Return the data below unchanged, without images.
[Records for this exercise]
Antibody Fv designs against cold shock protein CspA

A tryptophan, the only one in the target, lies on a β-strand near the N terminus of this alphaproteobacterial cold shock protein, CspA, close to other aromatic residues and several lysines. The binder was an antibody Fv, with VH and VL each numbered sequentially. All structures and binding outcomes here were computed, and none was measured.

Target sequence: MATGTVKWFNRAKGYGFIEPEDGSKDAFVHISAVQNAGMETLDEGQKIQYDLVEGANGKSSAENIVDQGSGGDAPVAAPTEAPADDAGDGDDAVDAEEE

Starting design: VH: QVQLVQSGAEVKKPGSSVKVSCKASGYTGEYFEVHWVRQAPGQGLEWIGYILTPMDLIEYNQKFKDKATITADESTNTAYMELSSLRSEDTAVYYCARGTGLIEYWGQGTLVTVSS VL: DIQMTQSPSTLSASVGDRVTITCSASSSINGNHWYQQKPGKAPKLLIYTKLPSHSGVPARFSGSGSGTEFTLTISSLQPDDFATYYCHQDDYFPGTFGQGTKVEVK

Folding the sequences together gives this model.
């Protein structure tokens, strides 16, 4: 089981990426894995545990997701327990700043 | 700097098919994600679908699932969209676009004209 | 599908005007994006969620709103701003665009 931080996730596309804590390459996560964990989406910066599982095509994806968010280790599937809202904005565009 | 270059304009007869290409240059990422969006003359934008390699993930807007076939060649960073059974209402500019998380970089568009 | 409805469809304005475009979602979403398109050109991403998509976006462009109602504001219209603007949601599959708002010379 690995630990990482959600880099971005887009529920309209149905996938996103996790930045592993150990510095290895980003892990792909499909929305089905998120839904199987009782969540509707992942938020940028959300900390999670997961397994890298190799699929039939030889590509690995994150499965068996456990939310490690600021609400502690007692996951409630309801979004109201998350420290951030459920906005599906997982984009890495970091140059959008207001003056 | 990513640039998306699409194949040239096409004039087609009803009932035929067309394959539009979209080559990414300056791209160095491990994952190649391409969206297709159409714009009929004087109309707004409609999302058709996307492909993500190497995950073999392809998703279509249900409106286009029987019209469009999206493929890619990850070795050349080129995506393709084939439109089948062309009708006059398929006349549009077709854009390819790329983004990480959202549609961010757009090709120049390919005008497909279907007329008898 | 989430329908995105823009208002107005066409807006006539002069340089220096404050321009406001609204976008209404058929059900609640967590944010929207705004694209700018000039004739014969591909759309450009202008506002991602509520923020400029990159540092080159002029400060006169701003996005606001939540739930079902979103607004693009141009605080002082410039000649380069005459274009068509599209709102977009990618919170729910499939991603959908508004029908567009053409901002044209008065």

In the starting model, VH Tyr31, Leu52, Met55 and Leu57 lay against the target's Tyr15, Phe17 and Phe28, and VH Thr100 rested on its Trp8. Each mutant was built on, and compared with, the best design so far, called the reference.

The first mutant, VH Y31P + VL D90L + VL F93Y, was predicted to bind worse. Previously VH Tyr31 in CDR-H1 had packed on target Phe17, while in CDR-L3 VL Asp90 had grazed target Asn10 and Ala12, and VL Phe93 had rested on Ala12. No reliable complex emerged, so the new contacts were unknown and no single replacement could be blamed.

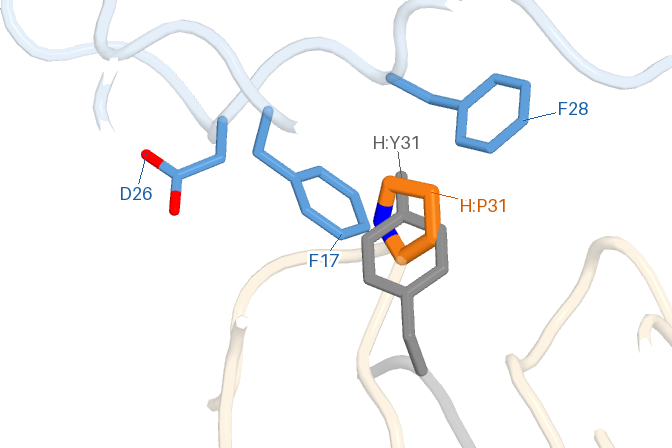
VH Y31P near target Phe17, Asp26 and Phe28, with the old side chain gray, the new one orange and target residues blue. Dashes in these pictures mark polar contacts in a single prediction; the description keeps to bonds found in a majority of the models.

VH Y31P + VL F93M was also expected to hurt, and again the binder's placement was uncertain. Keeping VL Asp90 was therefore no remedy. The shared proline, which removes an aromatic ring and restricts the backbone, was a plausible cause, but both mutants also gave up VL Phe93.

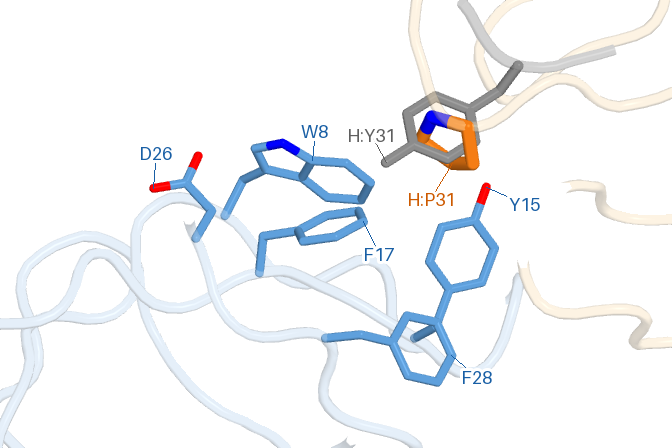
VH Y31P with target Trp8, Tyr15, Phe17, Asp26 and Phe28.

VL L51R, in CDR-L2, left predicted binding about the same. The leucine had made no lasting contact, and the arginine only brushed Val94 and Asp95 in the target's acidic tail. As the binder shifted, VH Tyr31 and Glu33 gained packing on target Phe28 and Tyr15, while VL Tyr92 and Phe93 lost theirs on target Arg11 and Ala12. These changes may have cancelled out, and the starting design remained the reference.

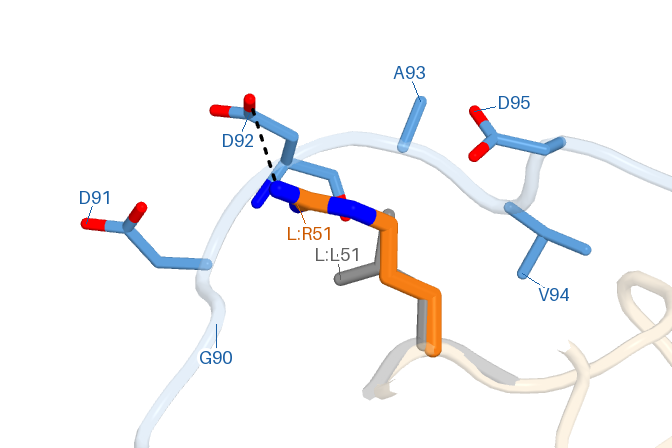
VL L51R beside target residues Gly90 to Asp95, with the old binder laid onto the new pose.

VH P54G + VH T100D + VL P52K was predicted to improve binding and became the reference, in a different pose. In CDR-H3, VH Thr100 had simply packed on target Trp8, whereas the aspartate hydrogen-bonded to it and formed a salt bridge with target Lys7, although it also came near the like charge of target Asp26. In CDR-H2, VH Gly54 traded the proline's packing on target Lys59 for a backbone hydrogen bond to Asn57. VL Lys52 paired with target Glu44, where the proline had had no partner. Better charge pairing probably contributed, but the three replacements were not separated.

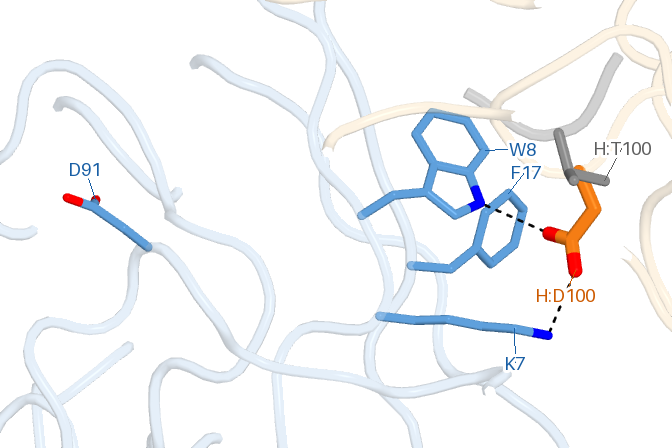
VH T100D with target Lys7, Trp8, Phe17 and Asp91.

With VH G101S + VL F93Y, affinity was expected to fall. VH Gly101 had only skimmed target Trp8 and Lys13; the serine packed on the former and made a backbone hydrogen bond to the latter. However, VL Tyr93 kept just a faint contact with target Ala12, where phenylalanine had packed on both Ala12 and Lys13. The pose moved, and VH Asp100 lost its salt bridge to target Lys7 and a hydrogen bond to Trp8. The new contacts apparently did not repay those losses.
[/Records for this exercise]
* _Task solution_:
Antibody Fv designs against cold shock protein CspA

A tryptophan, the only one in the target, lies on a β-strand near the N terminus of this alphaproteobacterial cold shock protein, CspA, close to other aromatic residues and several lysines. The binder was an antibody Fv, with VH and VL each numbered sequentially. All structures and binding outcomes here were computed, and none was measured.

Target sequence: MATGTVKWFNRAKGYGFIEPEDGSKDAFVHISAVQNAGMETLDEGQKIQYDLVEGANGKSSAENIVDQGSGGDAPVAAPTEAPADDAGDGDDAVDAEEE

Starting design: VH: QVQLVQSGAEVKKPGSSVKVSCKASGYTGEYFEVHWVRQAPGQGLEWIGYILTPMDLIEYNQKFKDKATITADESTNTAYMELSSLRSEDTAVYYCARGTGLIEYWGQGTLVTVSS VL: DIQMTQSPSTLSASVGDRVTITCSASSSINGNHWYQQKPGKAPKLLIYTKLPSHSGVPARFSGSGSGTEFTLTISSLQPDDFATYYCHQDDYFPGTFGQGTKVEVK

Folding the sequences together gives this model.
């Protein structure tokens, strides 16, 4: 089981990426894995545990997701327990700043 | 700097098919994600679908699932969209676009004209 | 599908005007994006969620709103701003665009 931080996730596309804590390459996560964990989406910066599982095509994806968010280790599937809202904005565009 | 270059304009007869290409240059990422969006003359934008390699993930807007076939060649960073059974209402500019998380970089568009 | 409805469809304005475009979602979403398109050109991403998509976006462009109602504001219209603007949601599959708002010379 690995630990990482959600880099971005887009529920309209149905996938996103996790930045592993150990510095290895980003892990792909499909929305089905998120839904199987009782969540509707992942938020940028959300900390999670997961397994890298190799699929039939030889590509690995994150499965068996456990939310490690600021609400502690007692996951409630309801979004109201998350420290951030459920906005599906997982984009890495970091140059959008207001003056 | 990513640039998306699409194949040239096409004039087609009803009932035929067309394959539009979209080559990414300056791209160095491990994952190649391409969206297709159409714009009929004087109309707004409609999302058709996307492909993500190497995950073999392809998703279509249900409106286009029987019209469009999206493929890619990850070795050349080129995506393709084939439109089948062309009708006059398929006349549009077709854009390819790329983004990480959202549609961010757009090709120049390919005008497909279907007329008898 | 989430329908995105823009208002107005066409807006006539002069340089220096404050321009406001609204976008209404058929059900609640967590944010929207705004694209700018000039004739014969591909759309450009202008506002991602509520923020400029990159540092080159002029400060006169701003996005606001939540739930079902979103607004693009141009605080002082410039000649380069005459274009068509599209709102977009990618919170729910499939991603959908508004029908567009053409901002044209008065």

In the starting model, VH Tyr31, Leu52, Met55 and Leu57 lay against the target's Tyr15, Phe17 and Phe28, and VH Thr100 rested on its Trp8. Each mutant was built on, and compared with, the best design so far, called the reference.

The first mutant, VH Y31P + VL D90L + VL F93Y, was predicted to bind worse. Previously VH Tyr31 in CDR-H1 had packed on target Phe17, while in CDR-L3 VL Asp90 had grazed target Asn10 and Ala12, and VL Phe93 had rested on Ala12. No reliable complex emerged, so the new contacts were unknown and no single replacement could be blamed.

VH Y31P near target Phe17, Asp26 and Phe28, with the old side chain gray, the new one orange and target residues blue. Dashes in these pictures mark polar contacts in a single prediction; the description keeps to bonds found in a majority of the models.

VH Y31P + VL F93M was also expected to hurt, and again the binder's placement was uncertain. Keeping VL Asp90 was therefore no remedy. The shared proline, which removes an aromatic ring and restricts the backbone, was a plausible cause, but both mutants also gave up VL Phe93.

VH Y31P with target Trp8, Tyr15, Phe17, Asp26 and Phe28.

VL L51R, in CDR-L2, left predicted binding about the same. The leucine had made no lasting contact, and the arginine only brushed Val94 and Asp95 in the target's acidic tail. As the binder shifted, VH Tyr31 and Glu33 gained packing on target Phe28 and Tyr15, while VL Tyr92 and Phe93 lost theirs on target Arg11 and Ala12. These changes may have cancelled out, and the starting design remained the reference.

VL L51R beside target residues Gly90 to Asp95, with the old binder laid onto the new pose.

VH P54G + VH T100D + VL P52K was predicted to improve binding and became the reference, in a different pose. In CDR-H3, VH Thr100 had simply packed on target Trp8, whereas the aspartate hydrogen-bonded to it and formed a salt bridge with target Lys7, although it also came near the like charge of target Asp26. In CDR-H2, VH Gly54 traded the proline's packing on target Lys59 for a backbone hydrogen bond to Asn57. VL Lys52 paired with target Glu44, where the proline had had no partner. Better charge pairing probably contributed, but the three replacements were not separated.

VH T100D with target Lys7, Trp8, Phe17 and Asp91.

With VH G101S + VL F93Y, affinity was expected to fall. VH Gly101 had only skimmed target Trp8 and Lys13; the serine packed on the former and made a backbone hydrogen bond to the latter. However, VL Tyr93 kept just a faint contact with target Ala12, where phenylalanine had packed on both Ala12 and Lys13. The pose moved, and VH Asp100 lost its salt bridge to target Lys7 and a hydrogen bond to Trp8. The new contacts apparently did not repay those losses.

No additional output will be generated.